**Items from a data source**
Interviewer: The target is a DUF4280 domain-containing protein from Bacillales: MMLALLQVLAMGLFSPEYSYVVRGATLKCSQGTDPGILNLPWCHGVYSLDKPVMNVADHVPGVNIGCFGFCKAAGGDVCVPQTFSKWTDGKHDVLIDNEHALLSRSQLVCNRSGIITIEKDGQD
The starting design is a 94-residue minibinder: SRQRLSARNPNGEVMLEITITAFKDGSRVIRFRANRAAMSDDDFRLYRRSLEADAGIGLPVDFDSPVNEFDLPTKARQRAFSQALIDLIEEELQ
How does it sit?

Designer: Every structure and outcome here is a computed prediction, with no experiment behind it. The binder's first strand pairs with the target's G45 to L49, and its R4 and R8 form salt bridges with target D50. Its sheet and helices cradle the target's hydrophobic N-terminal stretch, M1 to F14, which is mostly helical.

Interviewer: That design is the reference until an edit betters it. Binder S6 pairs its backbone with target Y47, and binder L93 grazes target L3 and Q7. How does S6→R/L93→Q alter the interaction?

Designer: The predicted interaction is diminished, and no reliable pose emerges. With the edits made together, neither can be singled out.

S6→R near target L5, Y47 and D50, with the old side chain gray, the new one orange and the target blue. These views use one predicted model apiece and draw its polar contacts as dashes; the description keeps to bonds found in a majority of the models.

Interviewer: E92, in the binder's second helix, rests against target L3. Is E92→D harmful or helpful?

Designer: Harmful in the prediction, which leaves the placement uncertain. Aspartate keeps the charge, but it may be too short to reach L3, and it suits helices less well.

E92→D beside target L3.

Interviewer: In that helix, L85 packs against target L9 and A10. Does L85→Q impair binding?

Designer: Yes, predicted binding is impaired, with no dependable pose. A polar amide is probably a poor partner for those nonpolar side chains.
---
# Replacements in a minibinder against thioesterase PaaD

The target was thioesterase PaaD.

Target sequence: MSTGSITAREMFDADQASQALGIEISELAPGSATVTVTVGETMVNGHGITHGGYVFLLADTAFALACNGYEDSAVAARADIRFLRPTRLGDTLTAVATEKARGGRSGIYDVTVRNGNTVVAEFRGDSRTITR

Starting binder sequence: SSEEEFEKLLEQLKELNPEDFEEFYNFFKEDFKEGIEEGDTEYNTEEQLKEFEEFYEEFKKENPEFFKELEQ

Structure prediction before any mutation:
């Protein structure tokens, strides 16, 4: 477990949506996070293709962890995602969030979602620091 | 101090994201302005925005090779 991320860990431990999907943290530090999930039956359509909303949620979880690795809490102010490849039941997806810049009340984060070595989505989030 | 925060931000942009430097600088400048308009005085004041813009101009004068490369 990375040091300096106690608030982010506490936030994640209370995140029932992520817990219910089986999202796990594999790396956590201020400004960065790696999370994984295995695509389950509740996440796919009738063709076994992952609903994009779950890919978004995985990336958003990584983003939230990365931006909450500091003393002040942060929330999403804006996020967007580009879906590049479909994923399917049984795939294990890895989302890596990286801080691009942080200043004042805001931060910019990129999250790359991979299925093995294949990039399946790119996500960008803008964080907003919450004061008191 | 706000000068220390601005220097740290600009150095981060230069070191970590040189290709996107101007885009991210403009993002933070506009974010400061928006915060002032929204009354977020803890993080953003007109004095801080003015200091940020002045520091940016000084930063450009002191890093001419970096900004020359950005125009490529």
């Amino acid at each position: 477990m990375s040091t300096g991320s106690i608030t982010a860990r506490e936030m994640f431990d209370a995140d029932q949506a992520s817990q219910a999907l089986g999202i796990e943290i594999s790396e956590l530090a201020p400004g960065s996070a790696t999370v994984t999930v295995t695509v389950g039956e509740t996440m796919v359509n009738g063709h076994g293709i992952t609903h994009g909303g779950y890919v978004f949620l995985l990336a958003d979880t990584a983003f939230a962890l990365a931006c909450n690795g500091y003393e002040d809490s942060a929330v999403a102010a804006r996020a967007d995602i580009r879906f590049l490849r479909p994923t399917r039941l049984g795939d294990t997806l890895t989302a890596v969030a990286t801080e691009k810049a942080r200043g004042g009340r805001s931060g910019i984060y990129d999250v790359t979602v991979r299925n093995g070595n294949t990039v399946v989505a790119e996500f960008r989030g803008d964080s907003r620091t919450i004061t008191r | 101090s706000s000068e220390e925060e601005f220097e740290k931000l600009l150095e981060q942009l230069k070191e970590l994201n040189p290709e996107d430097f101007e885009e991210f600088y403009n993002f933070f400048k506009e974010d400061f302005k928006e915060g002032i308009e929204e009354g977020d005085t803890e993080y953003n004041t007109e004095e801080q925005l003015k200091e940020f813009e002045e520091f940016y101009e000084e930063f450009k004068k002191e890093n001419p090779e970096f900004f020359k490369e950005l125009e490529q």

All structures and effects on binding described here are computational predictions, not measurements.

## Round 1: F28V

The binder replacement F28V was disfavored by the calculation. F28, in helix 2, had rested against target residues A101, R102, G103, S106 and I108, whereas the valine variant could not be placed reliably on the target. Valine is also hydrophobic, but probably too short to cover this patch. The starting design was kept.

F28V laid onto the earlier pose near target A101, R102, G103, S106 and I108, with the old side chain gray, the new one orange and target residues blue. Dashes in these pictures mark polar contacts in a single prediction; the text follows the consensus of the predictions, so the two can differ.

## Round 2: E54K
==
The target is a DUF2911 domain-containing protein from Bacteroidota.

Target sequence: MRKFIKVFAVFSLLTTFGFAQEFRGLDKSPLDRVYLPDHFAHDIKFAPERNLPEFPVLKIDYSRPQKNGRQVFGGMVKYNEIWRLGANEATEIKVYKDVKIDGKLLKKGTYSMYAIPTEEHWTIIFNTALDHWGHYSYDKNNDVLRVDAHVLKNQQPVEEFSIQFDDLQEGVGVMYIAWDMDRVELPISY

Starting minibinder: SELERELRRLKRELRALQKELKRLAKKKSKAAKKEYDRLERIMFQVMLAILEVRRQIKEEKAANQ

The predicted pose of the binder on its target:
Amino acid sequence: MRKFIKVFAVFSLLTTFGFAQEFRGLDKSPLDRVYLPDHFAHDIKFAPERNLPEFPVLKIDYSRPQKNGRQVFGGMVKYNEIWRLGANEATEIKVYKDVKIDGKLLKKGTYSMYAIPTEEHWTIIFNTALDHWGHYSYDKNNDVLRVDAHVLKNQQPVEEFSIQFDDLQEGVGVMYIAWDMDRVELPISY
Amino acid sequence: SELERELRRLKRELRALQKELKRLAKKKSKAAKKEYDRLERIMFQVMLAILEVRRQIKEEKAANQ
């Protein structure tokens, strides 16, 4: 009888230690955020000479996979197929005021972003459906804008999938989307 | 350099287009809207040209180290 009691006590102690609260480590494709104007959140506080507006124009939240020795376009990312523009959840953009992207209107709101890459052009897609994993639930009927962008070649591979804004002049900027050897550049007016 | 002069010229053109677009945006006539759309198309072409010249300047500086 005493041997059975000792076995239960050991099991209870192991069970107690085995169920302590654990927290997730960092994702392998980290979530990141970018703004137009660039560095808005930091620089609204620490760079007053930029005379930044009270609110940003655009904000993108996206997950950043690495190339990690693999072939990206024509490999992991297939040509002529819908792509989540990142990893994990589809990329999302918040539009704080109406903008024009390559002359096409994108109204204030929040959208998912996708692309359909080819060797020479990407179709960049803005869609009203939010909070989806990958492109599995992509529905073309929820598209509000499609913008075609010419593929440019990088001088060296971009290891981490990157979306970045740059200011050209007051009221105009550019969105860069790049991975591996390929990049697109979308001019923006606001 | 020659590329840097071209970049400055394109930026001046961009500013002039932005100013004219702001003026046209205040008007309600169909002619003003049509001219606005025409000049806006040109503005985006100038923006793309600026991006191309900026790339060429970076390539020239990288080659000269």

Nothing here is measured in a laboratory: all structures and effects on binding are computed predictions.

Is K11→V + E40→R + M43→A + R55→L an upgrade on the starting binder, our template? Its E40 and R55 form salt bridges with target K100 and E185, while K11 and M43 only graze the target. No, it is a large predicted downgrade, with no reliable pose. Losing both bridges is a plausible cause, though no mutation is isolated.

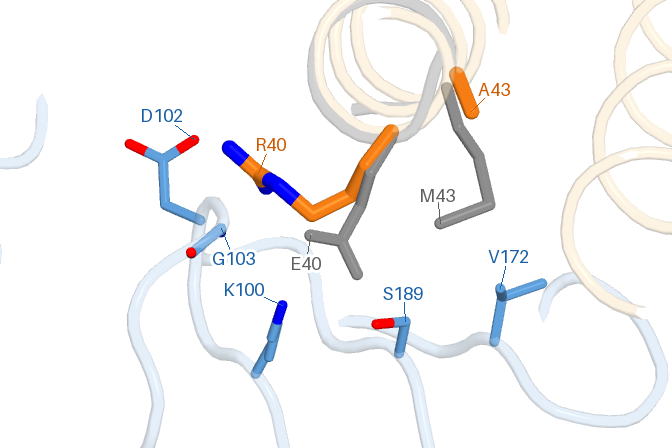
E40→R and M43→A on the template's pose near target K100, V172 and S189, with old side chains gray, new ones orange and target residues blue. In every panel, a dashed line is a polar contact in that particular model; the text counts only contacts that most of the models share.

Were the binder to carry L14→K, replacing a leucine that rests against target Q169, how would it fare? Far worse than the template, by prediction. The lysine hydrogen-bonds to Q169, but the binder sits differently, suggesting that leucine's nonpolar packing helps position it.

**BRIEF**
From the records above, determine how many lines hold "predictions" and give only that number.

**EXERCISE OUTPUT**
3